Under these new regulations, owner-occupiers can only borrow up to six times their household income, while property investors face a limit of seven times their annual household income.
But these DTI changes aren’t hitting every corner of New Zealand in the same way. Different regions are feeling the pinch in different ways, according to realestate.co.nz's analysis, and location is playing a crucial role in this. While these DTI rules are national, the gap between what people earn locally and what they need to borrow under the new rules varies a lot. For example, the national average house price over the last year was $902,988. To get a loan covering 80% of that, you’d need a household income of $120,398, assuming a 20% deposit.

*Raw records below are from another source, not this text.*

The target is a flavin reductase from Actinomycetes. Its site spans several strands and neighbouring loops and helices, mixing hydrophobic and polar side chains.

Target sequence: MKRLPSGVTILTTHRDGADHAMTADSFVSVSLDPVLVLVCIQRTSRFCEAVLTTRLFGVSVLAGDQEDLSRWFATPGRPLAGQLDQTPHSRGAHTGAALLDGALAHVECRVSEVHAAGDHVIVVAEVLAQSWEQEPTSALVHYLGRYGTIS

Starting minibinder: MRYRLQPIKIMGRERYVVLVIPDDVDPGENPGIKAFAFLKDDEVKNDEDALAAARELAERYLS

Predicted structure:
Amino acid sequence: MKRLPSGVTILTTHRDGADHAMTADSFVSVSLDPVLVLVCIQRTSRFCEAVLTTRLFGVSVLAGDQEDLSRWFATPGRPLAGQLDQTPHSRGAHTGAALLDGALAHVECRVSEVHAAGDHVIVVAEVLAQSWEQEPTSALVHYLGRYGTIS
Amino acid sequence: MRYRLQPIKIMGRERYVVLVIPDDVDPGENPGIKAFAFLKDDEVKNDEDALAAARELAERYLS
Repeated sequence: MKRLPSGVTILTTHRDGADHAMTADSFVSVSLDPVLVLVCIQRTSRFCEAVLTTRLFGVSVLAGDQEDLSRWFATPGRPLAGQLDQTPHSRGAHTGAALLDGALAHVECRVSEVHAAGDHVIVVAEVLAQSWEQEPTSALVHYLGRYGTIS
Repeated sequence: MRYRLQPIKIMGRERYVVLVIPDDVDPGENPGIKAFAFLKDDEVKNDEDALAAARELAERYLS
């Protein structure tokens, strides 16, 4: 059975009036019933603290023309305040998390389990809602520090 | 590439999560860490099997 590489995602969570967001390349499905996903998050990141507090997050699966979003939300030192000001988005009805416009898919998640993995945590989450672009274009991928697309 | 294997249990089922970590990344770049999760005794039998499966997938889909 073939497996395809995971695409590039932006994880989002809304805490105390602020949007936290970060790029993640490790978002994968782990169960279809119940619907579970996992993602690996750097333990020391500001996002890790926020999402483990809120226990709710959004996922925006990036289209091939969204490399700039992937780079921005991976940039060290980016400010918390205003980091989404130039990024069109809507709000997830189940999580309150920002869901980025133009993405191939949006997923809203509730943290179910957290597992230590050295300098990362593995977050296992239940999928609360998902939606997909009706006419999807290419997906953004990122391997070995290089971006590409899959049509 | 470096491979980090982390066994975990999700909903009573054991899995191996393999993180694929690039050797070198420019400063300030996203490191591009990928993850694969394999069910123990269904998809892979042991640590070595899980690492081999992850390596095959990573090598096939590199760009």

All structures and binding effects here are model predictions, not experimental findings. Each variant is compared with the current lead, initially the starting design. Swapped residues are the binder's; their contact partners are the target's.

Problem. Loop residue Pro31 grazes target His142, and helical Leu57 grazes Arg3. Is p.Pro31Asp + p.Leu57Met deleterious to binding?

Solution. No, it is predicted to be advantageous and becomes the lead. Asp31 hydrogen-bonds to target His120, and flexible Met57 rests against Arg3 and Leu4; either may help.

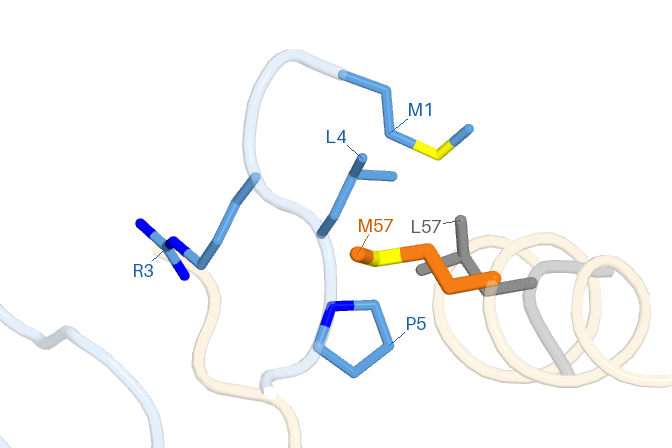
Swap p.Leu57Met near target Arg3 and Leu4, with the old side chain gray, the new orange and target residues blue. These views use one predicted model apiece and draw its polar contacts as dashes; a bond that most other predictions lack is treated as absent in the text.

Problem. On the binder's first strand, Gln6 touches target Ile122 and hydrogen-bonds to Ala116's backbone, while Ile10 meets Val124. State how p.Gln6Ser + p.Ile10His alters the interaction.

In places like Queenstown, where the average price is $1,953,091, you’d need an income of at least $260,412 to get an 80% loan. Other expensive spots like Waiheke Island, Wanaka, Rodney, and North Shore City have similar high-income requirements. Even in Auckland, only four out of nine areas have average incomes high enough to meet the DTI rules. In Papakura, for example, you’d need at least $108,796 a year to get an 80% loan. On the more affordable end, the Bay of Plenty had the lowest average asking price at $432,604, requiring an income of $57,681 to meet DTI requirements.
The new DTI rules are supposed to stop people from getting in over their heads with debt. But many experts say they won’t have a big effect right away, especially with interest rates being so high.
Even with the new limits, banks are still careful about how much they lend. They’re more likely to lend around 5-5.5 times your income with stress testing rates in the mid 8s, instead of the maximum allowed. It’s very possible that the full impact of DTI ratios may only be felt if interest rates decrease significantly, which would enable banks to lend closer to the maximum ratios permitted. Clients also need to keep in mind that these DTI requirements are in addition to the usual debt servicing rules that banks have been using for years, which will still apply.
So, while the new DTI rules are a big deal, they might not make a big splash right away. It all depends on what happens next with interest rates and how banks handle things.